The Department of Energy (DOE) last week said it would enter negotiations with Global Laser Enrichment (GLE) for the sale of the depleted uranium hexafluoride inventory after it selected the GE-Hitachi division’s proposal to build and operate a laser enrichment facility at the shuttered Paducah enrichment site in Kentucky.

The DOE will also enter into negotiations with AREVA for the off-specification uranium hexafluoride inventory. The selections represent an “important next step” as the DOE continues planning for potential future uses and ongoing cleanup efforts at the Paducah site, said DOE Deputy Secretary Daniel Poneman.

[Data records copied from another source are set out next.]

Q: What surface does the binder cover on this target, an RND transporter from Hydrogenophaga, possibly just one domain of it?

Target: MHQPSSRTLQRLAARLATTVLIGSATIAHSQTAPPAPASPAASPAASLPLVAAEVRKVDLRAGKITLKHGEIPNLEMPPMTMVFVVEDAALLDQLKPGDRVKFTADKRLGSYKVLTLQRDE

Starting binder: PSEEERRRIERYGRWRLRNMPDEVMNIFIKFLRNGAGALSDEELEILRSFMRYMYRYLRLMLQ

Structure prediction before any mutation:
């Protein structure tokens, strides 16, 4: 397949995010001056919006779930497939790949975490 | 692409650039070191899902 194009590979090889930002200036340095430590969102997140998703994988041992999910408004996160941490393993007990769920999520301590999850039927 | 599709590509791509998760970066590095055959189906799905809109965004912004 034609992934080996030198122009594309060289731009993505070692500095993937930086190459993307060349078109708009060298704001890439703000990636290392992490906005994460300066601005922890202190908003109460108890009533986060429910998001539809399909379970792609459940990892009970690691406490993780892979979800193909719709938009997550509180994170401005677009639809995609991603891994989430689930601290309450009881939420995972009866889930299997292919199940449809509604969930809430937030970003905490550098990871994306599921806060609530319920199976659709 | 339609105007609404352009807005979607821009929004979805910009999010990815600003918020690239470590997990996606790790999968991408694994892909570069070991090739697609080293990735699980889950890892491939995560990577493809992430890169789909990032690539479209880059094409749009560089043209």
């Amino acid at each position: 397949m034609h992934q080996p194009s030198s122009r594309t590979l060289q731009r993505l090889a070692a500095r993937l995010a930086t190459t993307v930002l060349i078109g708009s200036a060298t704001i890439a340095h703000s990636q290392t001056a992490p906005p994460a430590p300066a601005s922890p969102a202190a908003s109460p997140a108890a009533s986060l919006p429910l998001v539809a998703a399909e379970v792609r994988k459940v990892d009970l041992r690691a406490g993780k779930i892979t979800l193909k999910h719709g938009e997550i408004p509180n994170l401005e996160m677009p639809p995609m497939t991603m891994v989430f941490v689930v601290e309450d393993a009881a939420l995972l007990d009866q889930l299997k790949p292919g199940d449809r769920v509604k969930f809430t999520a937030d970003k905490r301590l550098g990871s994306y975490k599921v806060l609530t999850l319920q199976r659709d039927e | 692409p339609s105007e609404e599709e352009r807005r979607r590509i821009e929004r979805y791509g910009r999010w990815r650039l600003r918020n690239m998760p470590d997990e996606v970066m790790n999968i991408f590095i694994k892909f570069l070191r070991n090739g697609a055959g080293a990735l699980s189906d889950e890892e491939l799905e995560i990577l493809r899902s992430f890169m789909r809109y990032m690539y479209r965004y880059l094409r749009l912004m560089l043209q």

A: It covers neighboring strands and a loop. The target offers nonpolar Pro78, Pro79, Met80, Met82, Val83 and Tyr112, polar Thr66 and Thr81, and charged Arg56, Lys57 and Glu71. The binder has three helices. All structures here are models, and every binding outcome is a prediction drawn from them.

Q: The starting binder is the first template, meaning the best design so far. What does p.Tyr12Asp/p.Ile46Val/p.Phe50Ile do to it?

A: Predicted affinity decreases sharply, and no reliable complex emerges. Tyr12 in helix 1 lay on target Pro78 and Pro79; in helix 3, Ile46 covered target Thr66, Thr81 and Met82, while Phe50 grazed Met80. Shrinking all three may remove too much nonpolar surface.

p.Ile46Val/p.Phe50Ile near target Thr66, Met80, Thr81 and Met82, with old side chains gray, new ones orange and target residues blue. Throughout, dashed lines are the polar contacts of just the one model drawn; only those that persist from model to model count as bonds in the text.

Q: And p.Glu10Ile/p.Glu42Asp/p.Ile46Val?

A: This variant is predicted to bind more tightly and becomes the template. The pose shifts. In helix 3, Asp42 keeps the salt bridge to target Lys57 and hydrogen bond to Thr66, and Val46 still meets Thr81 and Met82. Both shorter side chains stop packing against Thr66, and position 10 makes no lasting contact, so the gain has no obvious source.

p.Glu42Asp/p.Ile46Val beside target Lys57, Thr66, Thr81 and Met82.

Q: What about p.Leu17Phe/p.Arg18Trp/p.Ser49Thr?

As POWERnews reported this March, GLE submitted a nonbinding proposal to establish an additional uranium enrichment facility at Paducah using Australian firm Silex Systems’ laser technology.  The Nuclear Regulatory Commission in September 2012 gave GLE a license to operate a previously proposed facility that could be sited on a 1,600-acre tract of land at the company’s global headquarters in Wilmington, N.C., where GLE currently operates a fuel fabrication plant. The license allows GLE to enrich uranium up to 8% by weight in the fissile isotope U-235, using Silex’s Separation of Isotopes by Laser Excitation (SILEX) technology to produce 6 million single work units (SWU) per year.

According to the DOE, GLE’s proposed facility at Paducah could “could potentially provide significant compensation to the Department for its depleted uranium hexafluoride inventories, as well as supporting U.S. policy interests and utilization of the Paducah site.” GLE’s offer also includes the potential lease or use of existing Paducah Gaseous Diffusion Plant facilities, infrastructure, and utilities, the DOE said.

AREVA, which responded to the DOE’s July-issued request for offer (RFO), separately from GLE proposed to use its own nuclear fuel fabrication facility in Richland, Wash., to process the off-specification uranium hexafluoride as blend stock for domestic nuclear reactor fuel. “AREVA has well-established technology and licensed operations for blending this type of material with other uranium feed material,” the DOE said.

The DOE issued the RFO earlier this year after an “expression of interest” provided the agency with “confirmation that a number of parties are interested in utilizing the uranium inventories and potentially in using land or facilities at the Paducah site.”